The company behind any new console wants to bring all the latest and greatest games on their platform, and Nintendo is no exception. The Japanese console-maker has expressed interest in attracting key external third-party developers to bring their "best and brightest" games onto its new Nintendo Switch hardware.
Nintendo has had a hard time convincing key Western publishers and developers to bring new big-name Western games like Far Cry 5, Overwatch, Star Wars: Battlefront II, Assassin's Creed: Origins and Call of Duty: WWII to the Nintendo Switch. At the same time, however, publishers like EA and Take-Two Interactive are experimenting with Switch support with new games like FIFA 18 and NBA 2K18.
Other companies seem reticent to support the Switch for many reasons, including the hybrid console's lower-end power, the console's smallish 3.6 million install base due to early lifetime sales, the fact that it can be played entirely offline on-the-go and forgoing any earnings from live services like microtransactions, and the fact Nintendo has yet to implement an attractive online framework that allows for adequate long-term games monetization and facilitates a strong social online network like Xbox LIVE or the PlayStation Network.
Despite these potential drawbacks, Nintendo of America President Reggie Fils-Aime remains optimistic and affirms the company wants the best third-party games on the Switch. "The conversations we have with external partners really is more about, 'How do you bring your current best and brightest content to the platform?' Because again, that's a different situation," Fils-Aime said in a recent interview with Waypoint.
"There weren't many third-party exclusive games for the Wii U, and more of what we want is certainly yes, a Mario + Rabbids type of experience that's new and fresh, but also what we want are the best current games, like a FIFA 18, to come on the platform."
Analyst firm IHS Markit forecasts the Nintendo Switch has sold 3.6 million units worldwide.
Right now it seems too soon to tell if major publishers will treat the Switch is a viable platform for their biggest games. EA is certainly eager to test the waters with FIFA 18, which includes full Ultimate Team support for strong monetization via in-game purchases, and NBA 2K18 will do the same with its MyTeam system.
Nintendo's recent E3 2017 showcase revealed what Nintendo is best at: first-party content. While console-makers like Microsoft embrace third-party games for the long run and seldom make console exclusives, Nintendo has always pushed its first-party content the hardest.
Consumers buy Nintendo hardware to play Mario and Zelda games, not necessarily third-party experiences. If anything third-party games help fill-out the release slate and fill in the gaps between major Switch software releases like Splatoon 2 and Super Mario Odyssey.
Lots of third-party Japanese developers support the Switch, but Western publishers and devs seem reticent on bringing core franchises to the handheld-console hybrid.
As such, the E3 2017 reel was completely devoid of any current new Western third-party games--just as Wedbush Securities analyst Michael Pachter predicted.

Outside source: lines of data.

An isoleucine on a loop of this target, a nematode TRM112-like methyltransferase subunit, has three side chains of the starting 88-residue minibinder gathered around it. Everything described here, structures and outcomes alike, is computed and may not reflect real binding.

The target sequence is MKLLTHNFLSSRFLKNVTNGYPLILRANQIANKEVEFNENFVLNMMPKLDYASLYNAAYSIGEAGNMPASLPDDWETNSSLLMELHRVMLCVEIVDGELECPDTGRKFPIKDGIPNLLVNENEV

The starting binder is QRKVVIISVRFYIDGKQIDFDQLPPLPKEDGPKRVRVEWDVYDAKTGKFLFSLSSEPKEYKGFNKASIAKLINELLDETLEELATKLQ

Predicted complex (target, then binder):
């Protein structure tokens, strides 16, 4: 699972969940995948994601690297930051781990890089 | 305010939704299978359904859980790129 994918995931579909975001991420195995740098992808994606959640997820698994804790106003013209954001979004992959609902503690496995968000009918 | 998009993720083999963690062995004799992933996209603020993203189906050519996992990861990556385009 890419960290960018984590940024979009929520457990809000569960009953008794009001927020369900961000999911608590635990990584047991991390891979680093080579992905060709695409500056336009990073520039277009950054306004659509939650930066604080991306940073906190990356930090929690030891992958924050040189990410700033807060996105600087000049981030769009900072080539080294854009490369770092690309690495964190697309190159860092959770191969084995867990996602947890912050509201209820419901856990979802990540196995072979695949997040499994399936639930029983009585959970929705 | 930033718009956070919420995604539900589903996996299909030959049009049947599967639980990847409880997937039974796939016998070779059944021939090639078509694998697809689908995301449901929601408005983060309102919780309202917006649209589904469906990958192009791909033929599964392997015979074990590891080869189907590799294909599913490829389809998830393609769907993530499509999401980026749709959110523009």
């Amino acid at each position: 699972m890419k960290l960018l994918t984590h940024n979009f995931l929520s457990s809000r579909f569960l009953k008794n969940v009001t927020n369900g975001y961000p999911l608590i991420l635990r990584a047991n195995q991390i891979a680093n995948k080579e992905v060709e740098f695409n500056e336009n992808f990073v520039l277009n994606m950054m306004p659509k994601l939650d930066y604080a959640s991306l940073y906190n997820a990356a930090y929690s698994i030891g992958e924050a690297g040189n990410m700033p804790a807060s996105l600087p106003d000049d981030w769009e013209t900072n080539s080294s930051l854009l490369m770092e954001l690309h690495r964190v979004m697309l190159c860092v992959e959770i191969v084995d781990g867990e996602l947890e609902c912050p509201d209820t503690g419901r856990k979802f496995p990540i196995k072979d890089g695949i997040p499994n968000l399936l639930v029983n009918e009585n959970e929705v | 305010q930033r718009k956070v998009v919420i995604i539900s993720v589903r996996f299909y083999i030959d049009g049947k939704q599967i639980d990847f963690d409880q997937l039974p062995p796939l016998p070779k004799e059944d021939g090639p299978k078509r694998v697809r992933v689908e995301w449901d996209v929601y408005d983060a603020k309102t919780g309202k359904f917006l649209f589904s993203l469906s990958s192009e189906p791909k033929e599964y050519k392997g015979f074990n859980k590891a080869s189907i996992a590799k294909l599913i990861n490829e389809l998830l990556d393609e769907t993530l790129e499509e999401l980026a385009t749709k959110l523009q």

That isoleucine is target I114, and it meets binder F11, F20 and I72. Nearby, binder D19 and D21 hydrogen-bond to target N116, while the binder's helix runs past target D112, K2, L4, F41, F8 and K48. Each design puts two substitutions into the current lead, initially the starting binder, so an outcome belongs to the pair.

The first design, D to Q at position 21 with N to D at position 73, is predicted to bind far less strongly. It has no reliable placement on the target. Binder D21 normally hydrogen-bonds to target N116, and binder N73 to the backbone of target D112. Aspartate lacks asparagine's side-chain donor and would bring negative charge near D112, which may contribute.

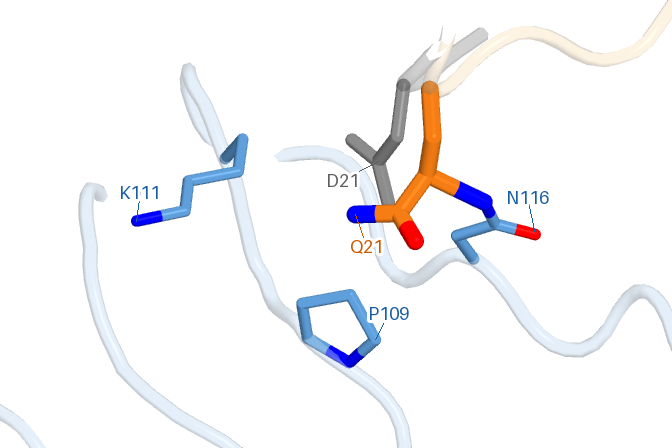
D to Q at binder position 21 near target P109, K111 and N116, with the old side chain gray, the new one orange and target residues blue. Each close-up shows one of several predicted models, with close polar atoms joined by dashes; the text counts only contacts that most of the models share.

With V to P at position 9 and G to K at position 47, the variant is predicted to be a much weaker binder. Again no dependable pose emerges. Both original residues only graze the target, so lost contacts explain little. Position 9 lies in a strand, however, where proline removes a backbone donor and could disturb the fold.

Pachter echoed something quite interesting about the Nintendo Switch's third-party support from Western developers, predicting that the Switch would essentially be a re-release machine for ports of newer and older games coming to--or currently available--on Xbox 360 and PlayStation 3.
"I think you'll be shocked when we get through E3 when there aren't any Western third-party games announced on the Switch. I think you're going to discern a pattern here; I think that Switch titles from the West are going to be limited to only those games that already are being made for the Xbox 360 and PS3," Mr. Pachter said in a recent episode of his Pachter Factor show.
"Games like NBA 2K, sure, it makes sense because they're making it for last-gen. Games like Skylanders, sure, they're making it for old-gen. FIFA, they're making it for old-gen."
"They can resurrect titles like Elder Scrolls V: Skyrim, of course, but I don't think you're going to get anything announced like Red Dead coming to the Switch," Pachter affirmed.
"So I expect zero new Western third-party titles coming to the Switch."
If Nintendo wants to attract Western third-party dev's best and brightest games, they'll have to be willing to play ball and make it worth their while.